Мисс Кроикс жестом подозвала меня к своему большому деревянному столу. Другой учитель был высоким, широкоплечим, сидел, склонившись над столом.

— А вот и юная леди, о которой я говорила. Элиссон, — сказала она ему. — Элиссон, это мистер Норт.

Точно. Он. Когда ты мало разговариваешь, то много чего слышишь — девчонки считали его горячим. Его темные волосы достаточно длинные, чтобы убрать за уши, однако достаточно короткие, чтобы быть приемлемой длиной для взрослого. У него настоящая щетина, не каждый старшеклассник мог похвастаться таковой, и он презирал правило, согласно которому учителя должны носить галстуки. Я заметила, что на боковом кармане его рубашки вышит крошечный лось — он одевался в Abercrombie&Fitch [Американская сеть магазинов дорогой брендовой одежды.], как студенты. Смешанные сигналы взрослого мужчины и молодого парня наполняли пространство, делая все вокруг густым, тихим и мягким. Мы встретились взглядом, и я почувствовала себя олененком, пойманным врасплох на лугу. Дыхание сперло, и внутри все сжалось. Он был той самой практически идеальной смесью дозволенного и запретного, идеальный подростковый леденец.

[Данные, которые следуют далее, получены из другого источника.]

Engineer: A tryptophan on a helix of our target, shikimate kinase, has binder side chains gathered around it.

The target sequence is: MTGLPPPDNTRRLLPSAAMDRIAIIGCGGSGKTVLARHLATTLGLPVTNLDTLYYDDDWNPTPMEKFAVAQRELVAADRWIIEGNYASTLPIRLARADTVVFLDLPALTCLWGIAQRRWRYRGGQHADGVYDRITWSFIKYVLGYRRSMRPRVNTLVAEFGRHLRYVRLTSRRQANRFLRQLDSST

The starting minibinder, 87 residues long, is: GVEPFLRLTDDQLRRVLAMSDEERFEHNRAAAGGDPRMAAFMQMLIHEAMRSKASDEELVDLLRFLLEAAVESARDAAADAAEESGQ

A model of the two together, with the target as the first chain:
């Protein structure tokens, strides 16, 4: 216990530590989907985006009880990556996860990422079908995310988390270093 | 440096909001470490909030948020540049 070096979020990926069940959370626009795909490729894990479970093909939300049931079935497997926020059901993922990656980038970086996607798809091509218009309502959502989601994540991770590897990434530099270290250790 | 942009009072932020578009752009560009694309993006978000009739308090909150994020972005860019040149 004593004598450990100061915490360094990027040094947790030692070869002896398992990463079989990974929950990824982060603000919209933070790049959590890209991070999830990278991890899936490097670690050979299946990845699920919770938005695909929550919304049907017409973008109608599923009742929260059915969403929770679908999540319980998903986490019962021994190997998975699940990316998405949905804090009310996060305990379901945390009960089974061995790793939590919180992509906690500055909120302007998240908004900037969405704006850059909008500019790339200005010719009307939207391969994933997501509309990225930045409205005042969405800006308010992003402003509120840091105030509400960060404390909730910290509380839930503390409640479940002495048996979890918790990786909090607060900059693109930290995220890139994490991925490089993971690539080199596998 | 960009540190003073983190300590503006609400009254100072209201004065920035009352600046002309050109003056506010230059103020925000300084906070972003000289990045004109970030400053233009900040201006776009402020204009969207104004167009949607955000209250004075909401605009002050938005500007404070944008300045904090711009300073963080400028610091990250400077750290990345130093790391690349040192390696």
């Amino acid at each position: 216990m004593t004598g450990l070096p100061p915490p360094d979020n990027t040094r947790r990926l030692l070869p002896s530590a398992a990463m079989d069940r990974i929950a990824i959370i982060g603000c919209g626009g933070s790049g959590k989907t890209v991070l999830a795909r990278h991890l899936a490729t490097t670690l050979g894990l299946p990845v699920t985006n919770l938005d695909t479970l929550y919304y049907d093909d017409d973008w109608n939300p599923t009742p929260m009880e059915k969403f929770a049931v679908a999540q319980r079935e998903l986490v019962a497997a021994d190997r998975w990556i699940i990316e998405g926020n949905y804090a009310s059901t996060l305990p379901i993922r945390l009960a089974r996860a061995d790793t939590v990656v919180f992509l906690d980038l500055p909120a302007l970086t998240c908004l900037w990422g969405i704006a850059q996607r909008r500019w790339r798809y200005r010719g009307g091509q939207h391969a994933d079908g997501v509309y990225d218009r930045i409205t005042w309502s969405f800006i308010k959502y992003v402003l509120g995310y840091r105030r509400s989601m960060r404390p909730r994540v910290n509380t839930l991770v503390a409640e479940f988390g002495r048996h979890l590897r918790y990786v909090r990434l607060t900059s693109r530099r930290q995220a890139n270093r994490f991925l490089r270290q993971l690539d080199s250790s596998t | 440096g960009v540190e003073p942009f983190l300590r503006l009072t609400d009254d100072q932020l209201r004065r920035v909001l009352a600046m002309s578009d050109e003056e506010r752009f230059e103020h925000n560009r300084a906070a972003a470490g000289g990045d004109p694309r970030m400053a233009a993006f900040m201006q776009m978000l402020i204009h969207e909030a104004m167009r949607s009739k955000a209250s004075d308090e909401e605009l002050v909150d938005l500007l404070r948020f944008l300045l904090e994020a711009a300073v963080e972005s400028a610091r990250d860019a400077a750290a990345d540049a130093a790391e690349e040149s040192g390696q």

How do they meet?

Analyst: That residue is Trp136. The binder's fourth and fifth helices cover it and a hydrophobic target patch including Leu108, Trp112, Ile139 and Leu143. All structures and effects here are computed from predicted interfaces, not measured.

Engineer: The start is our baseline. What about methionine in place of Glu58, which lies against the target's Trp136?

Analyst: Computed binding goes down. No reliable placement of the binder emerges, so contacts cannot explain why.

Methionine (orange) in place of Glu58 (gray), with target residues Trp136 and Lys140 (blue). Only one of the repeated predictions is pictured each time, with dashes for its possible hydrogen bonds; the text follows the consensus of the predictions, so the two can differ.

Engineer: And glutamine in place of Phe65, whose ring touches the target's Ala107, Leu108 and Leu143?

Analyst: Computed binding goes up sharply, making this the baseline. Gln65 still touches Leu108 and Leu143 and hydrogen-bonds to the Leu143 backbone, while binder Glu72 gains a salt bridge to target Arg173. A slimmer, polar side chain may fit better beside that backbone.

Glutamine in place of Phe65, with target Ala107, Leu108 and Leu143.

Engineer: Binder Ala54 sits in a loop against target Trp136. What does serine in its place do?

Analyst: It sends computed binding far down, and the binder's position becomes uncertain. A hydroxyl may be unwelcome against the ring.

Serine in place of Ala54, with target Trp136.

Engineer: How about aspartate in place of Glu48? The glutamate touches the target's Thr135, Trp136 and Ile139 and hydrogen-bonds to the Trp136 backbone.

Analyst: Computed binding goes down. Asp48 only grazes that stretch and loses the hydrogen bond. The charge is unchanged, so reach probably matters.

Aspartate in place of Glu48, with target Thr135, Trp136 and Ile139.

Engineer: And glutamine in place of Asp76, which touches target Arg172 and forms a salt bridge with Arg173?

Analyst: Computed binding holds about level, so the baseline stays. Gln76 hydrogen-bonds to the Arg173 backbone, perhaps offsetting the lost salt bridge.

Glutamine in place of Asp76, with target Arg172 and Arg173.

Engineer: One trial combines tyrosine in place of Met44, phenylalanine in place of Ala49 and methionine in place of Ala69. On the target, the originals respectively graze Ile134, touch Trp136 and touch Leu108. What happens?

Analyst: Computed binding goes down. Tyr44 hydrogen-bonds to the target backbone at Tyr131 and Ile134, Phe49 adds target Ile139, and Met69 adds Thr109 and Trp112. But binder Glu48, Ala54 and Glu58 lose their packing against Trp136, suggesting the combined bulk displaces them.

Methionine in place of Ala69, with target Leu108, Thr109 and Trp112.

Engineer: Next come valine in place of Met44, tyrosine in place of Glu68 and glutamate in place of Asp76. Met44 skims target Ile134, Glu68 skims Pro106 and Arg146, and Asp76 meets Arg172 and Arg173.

Мистер Норт протянул мне руку. Я моргнула, выдохнула и пожала его руку крепко, как меня учила мать. Когда наши ладони соприкоснулись, меня наполнило необычное чувство, словно электрический ток замкнулся в цепи, все во мне внезапно ожило.

— О, — сказал он, впечатленный или удивленный моим рукопожатием, или по крайней мере притворяющийся таковым.

На моем лице по-прежнему читался немой вопрос. Мисс Кроикс объяснила ему:

— Элиссон очень одаренная в писательстве, и я подумала, ей не помешает помощь помимо моих занятий. — Затем она обратилась ко мне: — Мистер Норт тоже пишет, он согласился заниматься с тобой после уроков.

Учитель начал рассказывать о своем прошлом — университеты Колумбии и Корнелла — и о том, что мы можем встретиться здесь же завтра после уроков, мне нужно лишь принести новую тетрадь, для нас двоих. Он продолжал улыбаться. Но я не могла перестать прокручивать слова мисс Кроикс в своей голове — она назвала меня одаренной. Она считала меня талантливой. Достаточно талантливой, чтобы я заслуживала что-то — заслуживала мистера Норта в качестве подарка. Я заметила, что смотрю на мистера Норта, пока он смотрит на меня, и что-то во мне медленно расцветает.